Spaghetti Squash Tater Tots
photo by alenafoodphoto
- Ready In:
- 22mins
- Ingredients:
- 10
- Serves:
-
4
ingredients
- 1 cup cooked spaghetti squash
- 1⁄2 cup panko breadcrumbs
- 1⁄4 cup grated parmesan cheese
- 1 egg, beaten
- 1 tablespoon chopped chives
- 1 teaspoon garlic powder
- 1 teaspoon onion powder
- 1⁄2 teaspoon salt
- 1⁄4 teaspoon pepper
- ketchup, for serving
directions
- Preheat oven to 400F and line a sheet pan with parchment paper.

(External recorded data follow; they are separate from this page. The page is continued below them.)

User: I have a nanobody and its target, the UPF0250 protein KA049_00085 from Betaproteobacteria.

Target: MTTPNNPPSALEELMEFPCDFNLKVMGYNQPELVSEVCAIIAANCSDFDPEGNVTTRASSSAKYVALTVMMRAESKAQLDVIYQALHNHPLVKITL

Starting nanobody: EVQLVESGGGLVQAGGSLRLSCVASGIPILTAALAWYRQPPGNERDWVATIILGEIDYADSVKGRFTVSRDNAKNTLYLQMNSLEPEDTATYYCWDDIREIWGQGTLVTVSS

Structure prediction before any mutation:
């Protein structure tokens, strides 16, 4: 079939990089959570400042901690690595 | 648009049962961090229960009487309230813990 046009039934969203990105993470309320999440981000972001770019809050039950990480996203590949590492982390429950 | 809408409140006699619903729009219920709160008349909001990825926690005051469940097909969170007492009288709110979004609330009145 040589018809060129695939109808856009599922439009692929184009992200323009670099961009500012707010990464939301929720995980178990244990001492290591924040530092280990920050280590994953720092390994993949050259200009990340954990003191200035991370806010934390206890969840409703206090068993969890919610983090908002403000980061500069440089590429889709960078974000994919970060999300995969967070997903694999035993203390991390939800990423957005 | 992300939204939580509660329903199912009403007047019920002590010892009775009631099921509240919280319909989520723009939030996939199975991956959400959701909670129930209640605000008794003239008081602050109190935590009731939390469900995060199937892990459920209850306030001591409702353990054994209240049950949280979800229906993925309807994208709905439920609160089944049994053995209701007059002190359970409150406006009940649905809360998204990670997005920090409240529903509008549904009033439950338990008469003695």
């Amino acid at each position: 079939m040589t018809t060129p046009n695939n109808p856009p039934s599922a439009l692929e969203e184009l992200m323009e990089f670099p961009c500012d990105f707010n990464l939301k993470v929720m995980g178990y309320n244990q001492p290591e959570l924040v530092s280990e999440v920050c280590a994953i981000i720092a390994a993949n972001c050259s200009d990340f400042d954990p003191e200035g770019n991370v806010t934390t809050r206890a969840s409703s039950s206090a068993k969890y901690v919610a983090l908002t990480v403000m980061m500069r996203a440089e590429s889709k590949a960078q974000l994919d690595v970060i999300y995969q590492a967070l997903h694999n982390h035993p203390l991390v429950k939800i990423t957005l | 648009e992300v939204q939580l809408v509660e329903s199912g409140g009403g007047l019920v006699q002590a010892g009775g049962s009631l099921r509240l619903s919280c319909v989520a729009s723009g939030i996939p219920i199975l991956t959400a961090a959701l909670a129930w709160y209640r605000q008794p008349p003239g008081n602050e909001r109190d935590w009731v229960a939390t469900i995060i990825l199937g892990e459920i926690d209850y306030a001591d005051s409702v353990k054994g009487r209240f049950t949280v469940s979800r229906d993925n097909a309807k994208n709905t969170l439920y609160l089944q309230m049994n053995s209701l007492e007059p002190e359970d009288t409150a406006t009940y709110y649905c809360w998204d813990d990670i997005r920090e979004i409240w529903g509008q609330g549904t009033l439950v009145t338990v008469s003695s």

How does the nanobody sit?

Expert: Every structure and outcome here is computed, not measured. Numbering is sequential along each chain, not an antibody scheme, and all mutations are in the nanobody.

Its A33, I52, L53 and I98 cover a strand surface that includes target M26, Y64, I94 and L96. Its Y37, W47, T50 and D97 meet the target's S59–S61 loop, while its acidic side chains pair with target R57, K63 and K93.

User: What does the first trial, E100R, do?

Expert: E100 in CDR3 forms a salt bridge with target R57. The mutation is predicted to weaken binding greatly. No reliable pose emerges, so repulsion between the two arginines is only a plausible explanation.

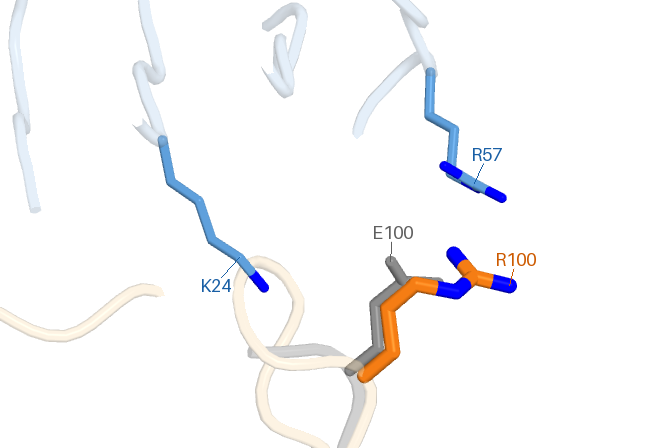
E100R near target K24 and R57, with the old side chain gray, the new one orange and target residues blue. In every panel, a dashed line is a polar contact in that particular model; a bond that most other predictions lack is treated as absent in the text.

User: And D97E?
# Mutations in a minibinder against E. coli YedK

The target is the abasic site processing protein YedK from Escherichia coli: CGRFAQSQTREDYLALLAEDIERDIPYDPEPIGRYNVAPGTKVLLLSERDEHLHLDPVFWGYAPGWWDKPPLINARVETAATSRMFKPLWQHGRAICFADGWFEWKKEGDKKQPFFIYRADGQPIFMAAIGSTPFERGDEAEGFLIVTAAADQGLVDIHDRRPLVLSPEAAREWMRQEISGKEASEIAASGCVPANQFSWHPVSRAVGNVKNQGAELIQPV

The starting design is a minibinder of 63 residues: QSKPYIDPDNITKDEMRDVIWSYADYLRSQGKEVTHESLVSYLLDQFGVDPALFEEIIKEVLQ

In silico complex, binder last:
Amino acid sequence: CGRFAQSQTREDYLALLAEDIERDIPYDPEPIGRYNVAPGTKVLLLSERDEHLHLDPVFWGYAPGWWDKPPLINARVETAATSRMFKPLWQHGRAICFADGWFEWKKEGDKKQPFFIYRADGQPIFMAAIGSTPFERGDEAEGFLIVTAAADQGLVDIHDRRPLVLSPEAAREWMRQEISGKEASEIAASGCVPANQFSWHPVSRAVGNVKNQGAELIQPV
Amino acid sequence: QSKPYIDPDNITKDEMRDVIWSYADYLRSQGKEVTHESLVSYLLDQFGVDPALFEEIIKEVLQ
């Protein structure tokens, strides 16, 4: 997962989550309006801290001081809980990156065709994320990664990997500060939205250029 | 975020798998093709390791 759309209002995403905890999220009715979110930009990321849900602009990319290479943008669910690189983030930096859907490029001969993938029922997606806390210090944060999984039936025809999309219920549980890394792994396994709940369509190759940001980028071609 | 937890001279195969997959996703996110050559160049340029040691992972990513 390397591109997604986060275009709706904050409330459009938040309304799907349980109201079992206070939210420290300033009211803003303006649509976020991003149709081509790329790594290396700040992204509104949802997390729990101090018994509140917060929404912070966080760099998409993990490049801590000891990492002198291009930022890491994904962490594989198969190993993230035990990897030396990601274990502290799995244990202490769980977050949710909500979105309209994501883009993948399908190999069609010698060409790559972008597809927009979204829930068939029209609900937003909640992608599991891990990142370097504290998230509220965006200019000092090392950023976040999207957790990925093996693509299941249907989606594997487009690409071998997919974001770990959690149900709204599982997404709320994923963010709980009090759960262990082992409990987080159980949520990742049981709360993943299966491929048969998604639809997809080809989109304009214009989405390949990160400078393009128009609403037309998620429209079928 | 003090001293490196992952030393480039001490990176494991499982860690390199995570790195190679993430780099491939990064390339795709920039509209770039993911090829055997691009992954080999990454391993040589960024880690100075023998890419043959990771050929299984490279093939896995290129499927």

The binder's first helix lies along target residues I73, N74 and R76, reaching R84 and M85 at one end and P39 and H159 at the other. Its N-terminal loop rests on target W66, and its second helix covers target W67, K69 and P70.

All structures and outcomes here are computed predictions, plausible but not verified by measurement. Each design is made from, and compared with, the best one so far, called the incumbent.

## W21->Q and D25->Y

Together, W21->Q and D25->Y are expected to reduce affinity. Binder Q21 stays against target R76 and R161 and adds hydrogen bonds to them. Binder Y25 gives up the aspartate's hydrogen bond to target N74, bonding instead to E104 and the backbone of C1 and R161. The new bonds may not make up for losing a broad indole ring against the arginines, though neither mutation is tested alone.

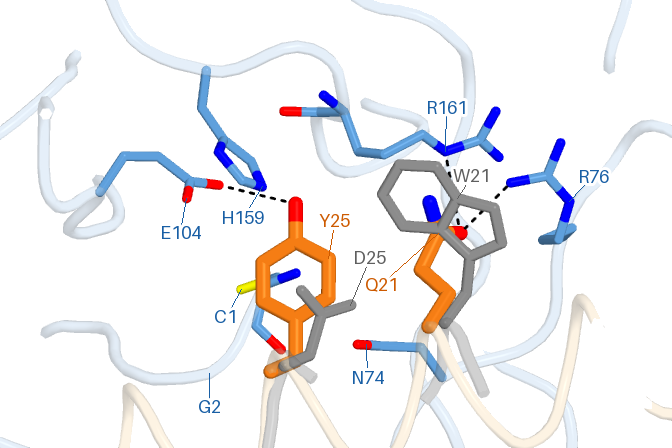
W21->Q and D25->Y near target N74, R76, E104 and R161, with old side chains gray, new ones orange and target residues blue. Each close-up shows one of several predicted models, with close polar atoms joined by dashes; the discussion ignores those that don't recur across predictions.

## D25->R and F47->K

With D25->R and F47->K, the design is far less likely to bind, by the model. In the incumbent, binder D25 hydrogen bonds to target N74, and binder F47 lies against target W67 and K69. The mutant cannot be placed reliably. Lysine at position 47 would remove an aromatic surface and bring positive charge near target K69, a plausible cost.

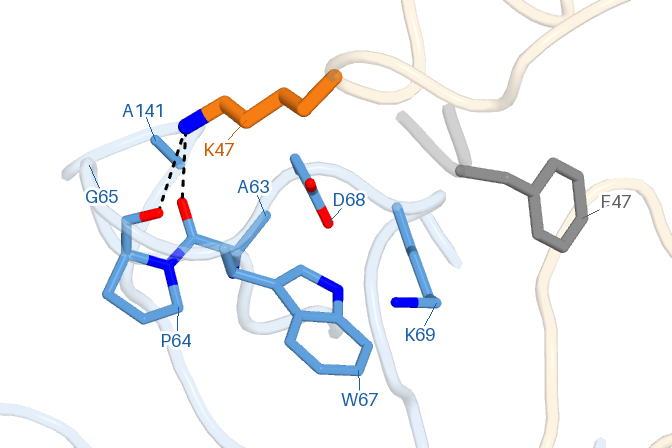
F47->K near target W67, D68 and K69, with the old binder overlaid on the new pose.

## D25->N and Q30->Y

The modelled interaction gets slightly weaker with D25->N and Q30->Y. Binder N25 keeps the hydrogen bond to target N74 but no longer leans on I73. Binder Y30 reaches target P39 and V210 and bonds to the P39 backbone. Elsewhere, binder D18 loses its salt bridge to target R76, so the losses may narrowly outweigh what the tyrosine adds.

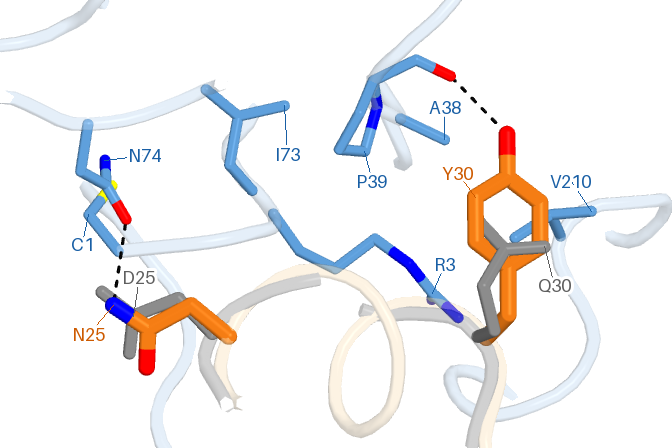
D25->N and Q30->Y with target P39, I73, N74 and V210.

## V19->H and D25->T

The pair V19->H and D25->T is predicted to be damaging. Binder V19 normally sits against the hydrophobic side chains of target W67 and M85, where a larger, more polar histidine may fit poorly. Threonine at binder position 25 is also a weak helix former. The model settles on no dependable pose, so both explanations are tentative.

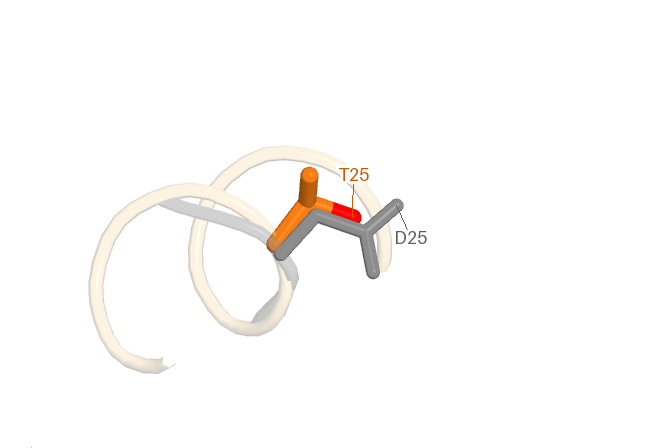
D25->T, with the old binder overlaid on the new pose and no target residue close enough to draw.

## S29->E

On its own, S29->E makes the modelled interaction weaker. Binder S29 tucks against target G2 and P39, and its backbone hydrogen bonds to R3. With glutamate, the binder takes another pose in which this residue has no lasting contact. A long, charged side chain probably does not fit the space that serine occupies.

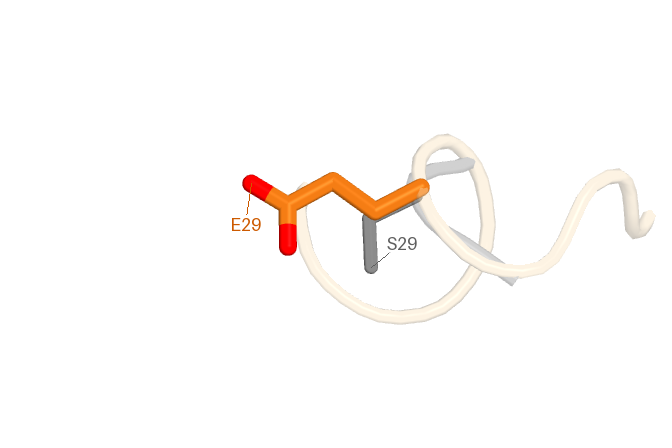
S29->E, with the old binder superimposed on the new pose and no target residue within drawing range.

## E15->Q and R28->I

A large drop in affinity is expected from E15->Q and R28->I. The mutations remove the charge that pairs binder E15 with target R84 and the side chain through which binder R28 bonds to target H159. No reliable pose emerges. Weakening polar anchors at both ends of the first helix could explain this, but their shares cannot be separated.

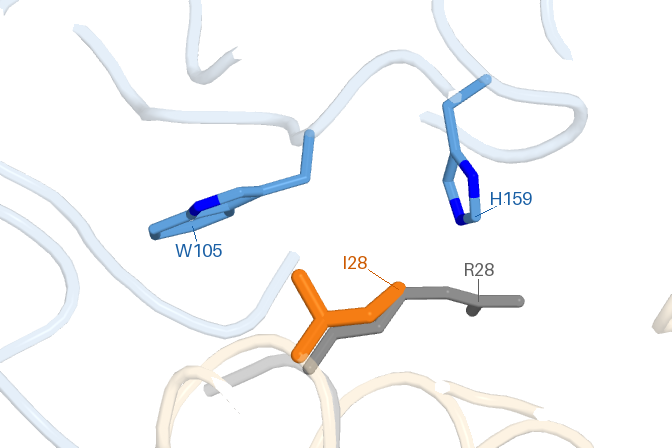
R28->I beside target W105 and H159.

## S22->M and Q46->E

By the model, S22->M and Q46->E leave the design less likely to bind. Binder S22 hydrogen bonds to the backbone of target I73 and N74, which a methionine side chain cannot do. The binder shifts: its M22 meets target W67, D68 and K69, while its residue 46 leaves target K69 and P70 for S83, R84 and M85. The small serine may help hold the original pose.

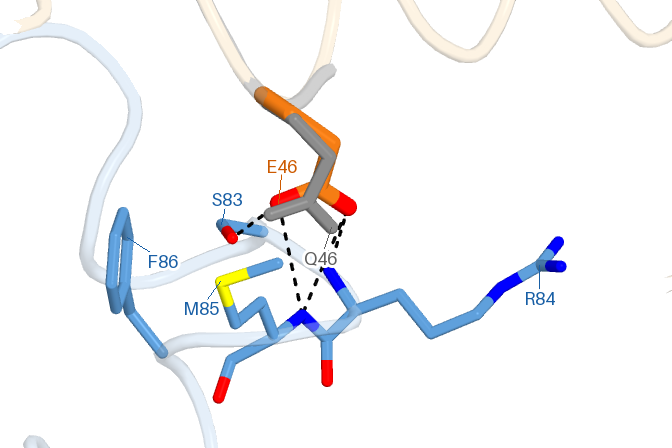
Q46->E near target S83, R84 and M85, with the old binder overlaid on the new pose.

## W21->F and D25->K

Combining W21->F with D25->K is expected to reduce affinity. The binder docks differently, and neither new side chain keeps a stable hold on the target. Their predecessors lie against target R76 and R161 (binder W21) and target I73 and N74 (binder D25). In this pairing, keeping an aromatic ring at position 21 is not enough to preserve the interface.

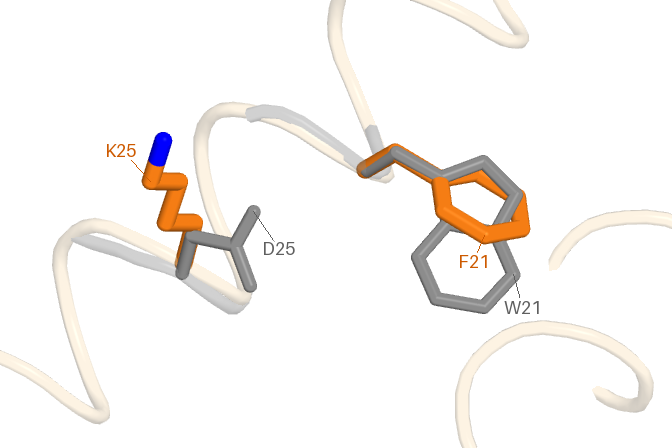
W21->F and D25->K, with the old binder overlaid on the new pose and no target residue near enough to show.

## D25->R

- Squeeze as much moisture as possible from the spaghetti squash. Add to a food processor and pulse until coarsely chopped.
- Transfer spaghetti squash to a bowl and add remaining ingredients. Mix to combine.

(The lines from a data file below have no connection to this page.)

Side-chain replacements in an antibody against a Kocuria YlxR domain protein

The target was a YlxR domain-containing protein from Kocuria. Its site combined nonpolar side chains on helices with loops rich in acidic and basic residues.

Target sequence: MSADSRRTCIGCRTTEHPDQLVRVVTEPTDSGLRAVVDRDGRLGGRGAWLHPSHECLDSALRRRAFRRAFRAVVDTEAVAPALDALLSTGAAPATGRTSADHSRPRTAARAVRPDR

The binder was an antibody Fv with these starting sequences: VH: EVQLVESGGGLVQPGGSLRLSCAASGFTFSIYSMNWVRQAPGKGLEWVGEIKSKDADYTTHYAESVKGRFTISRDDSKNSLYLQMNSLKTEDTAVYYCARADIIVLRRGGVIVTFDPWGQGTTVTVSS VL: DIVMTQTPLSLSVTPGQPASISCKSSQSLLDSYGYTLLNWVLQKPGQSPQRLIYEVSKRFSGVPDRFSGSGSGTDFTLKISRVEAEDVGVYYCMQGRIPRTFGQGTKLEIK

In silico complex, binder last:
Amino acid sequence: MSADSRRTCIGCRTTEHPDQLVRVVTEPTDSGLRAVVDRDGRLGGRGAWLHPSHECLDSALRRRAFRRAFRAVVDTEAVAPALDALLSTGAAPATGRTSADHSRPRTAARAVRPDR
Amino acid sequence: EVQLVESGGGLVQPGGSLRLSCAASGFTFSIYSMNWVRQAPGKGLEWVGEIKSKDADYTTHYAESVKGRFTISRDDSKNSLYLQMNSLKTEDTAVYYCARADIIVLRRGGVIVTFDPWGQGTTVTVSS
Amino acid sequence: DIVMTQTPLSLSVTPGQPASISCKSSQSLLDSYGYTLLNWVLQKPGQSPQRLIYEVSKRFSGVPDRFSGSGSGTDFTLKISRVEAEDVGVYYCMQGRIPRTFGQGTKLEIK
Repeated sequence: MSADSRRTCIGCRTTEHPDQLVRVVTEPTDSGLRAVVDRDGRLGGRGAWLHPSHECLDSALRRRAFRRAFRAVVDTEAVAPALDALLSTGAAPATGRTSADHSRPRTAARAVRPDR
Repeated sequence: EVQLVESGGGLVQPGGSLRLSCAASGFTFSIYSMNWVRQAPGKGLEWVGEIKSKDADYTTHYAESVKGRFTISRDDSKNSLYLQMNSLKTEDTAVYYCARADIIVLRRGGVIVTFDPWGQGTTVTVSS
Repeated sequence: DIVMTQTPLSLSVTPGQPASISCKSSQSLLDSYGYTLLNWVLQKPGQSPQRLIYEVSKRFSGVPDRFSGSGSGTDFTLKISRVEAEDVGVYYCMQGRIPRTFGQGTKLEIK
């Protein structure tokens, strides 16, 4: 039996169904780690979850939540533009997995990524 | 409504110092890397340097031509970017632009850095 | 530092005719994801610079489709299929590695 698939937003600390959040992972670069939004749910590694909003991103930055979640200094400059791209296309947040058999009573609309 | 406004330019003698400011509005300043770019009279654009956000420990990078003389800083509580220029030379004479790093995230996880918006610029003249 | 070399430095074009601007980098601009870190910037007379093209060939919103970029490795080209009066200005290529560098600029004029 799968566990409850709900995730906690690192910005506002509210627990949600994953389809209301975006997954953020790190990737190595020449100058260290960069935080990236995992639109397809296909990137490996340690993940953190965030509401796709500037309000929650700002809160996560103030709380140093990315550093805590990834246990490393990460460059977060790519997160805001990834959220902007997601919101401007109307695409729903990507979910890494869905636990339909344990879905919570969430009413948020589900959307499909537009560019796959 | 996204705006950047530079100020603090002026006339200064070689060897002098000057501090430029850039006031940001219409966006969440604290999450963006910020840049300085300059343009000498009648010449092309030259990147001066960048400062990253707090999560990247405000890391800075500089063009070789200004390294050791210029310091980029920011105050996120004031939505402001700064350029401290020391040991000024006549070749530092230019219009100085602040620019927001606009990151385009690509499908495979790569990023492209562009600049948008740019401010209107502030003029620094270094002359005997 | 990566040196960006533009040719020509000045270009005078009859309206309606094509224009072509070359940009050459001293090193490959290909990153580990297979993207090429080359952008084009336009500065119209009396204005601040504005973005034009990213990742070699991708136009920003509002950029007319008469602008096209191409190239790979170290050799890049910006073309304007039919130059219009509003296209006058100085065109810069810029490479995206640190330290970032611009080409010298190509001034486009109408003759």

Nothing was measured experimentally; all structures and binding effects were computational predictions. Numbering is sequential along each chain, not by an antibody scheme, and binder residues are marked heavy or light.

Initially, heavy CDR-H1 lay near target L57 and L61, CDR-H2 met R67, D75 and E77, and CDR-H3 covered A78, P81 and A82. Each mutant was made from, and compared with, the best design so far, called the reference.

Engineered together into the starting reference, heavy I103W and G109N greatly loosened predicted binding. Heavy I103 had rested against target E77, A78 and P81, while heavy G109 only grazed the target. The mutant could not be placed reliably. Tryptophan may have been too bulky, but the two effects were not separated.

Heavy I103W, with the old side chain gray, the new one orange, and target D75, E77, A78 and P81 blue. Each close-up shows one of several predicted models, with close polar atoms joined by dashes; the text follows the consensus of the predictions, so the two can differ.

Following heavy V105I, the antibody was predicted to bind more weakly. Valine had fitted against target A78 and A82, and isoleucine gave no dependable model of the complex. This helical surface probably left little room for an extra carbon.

- Scoop mixture onto the prepared baking sheet using a ½ tablespoon measure. Shape into a small tot. You should have about 18 tots.

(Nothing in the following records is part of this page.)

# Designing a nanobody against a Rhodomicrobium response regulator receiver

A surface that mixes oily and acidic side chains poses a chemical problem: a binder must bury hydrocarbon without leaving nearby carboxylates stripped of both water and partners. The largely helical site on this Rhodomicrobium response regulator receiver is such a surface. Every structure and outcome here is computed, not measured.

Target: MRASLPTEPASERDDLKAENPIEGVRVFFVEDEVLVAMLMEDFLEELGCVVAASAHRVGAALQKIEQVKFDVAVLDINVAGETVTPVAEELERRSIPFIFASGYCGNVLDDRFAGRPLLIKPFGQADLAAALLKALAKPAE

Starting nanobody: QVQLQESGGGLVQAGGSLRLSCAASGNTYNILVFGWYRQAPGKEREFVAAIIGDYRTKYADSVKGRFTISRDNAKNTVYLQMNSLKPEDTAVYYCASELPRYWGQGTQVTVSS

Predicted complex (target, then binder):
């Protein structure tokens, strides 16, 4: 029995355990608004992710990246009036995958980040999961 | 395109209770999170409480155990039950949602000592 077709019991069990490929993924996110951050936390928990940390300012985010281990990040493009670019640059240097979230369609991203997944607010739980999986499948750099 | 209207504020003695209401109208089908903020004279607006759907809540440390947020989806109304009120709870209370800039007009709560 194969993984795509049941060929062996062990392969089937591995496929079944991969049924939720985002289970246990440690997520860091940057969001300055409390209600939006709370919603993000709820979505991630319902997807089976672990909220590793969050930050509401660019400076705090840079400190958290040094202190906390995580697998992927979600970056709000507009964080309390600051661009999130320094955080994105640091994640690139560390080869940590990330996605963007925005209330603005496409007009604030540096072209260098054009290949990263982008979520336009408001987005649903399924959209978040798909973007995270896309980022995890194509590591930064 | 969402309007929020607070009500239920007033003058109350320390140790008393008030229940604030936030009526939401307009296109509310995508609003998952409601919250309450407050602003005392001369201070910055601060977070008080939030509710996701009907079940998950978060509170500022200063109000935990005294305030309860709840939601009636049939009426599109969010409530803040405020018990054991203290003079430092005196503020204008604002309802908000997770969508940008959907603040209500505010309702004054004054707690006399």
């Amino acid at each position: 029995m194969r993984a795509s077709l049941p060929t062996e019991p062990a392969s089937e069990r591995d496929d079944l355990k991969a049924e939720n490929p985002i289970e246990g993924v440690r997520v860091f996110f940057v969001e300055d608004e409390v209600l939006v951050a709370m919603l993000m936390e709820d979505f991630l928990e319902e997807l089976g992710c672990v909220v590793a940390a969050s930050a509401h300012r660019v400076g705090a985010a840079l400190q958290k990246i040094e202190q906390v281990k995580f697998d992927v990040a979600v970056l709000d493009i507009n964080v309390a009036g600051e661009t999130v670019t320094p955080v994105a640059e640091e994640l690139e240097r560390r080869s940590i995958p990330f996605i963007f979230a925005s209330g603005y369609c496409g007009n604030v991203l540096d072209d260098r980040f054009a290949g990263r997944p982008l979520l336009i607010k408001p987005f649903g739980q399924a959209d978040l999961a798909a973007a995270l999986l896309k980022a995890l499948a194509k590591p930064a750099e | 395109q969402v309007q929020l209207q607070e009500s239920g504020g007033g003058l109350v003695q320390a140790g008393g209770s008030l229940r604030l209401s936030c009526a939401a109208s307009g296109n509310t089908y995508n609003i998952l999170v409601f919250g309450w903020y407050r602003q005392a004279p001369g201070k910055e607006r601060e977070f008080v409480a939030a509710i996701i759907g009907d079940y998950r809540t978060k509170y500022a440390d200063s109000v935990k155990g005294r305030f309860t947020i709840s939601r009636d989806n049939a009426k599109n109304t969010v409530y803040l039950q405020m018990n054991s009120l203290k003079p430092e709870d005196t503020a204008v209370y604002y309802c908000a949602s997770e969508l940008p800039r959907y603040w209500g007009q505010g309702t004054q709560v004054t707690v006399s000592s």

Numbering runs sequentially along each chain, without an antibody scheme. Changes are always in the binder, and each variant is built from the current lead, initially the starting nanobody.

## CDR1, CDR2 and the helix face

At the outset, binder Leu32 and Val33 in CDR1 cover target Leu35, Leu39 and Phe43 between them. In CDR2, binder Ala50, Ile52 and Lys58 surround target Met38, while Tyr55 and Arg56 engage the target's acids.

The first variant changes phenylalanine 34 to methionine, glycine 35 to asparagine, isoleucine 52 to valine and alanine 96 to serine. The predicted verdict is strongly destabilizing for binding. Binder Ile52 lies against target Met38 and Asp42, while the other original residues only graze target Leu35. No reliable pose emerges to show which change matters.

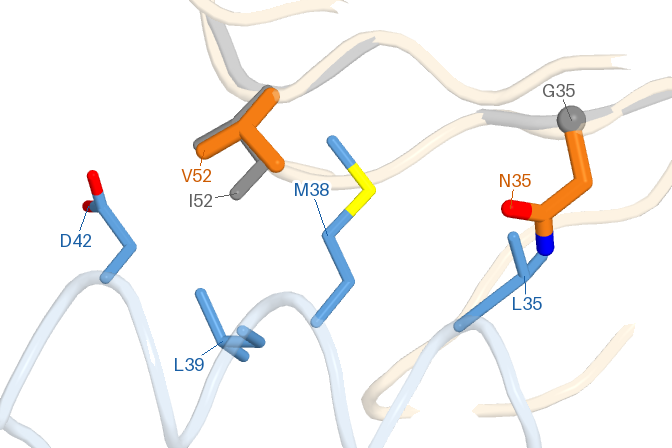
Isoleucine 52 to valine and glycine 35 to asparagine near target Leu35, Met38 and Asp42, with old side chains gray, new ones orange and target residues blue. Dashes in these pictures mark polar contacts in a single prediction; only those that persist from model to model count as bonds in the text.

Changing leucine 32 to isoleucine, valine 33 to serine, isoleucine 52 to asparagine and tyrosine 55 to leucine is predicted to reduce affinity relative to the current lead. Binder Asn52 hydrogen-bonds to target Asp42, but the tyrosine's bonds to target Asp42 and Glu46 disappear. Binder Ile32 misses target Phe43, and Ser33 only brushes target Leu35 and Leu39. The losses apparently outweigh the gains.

- Bake 10 minutes. Then flip over and bake for 2 more minutes until golden brown.
- Serve with ketchup.
Reviews
-
Made this exactly as directed. First off, I didn’t realize how much moisture spaghetti squash held, took me a good 5 minutes to squeeze a majority of the water out. Baked an extra 2 minutes after the flip to get them nicely browned. Overall it was difficult to tell the difference from the potato version. Will make again.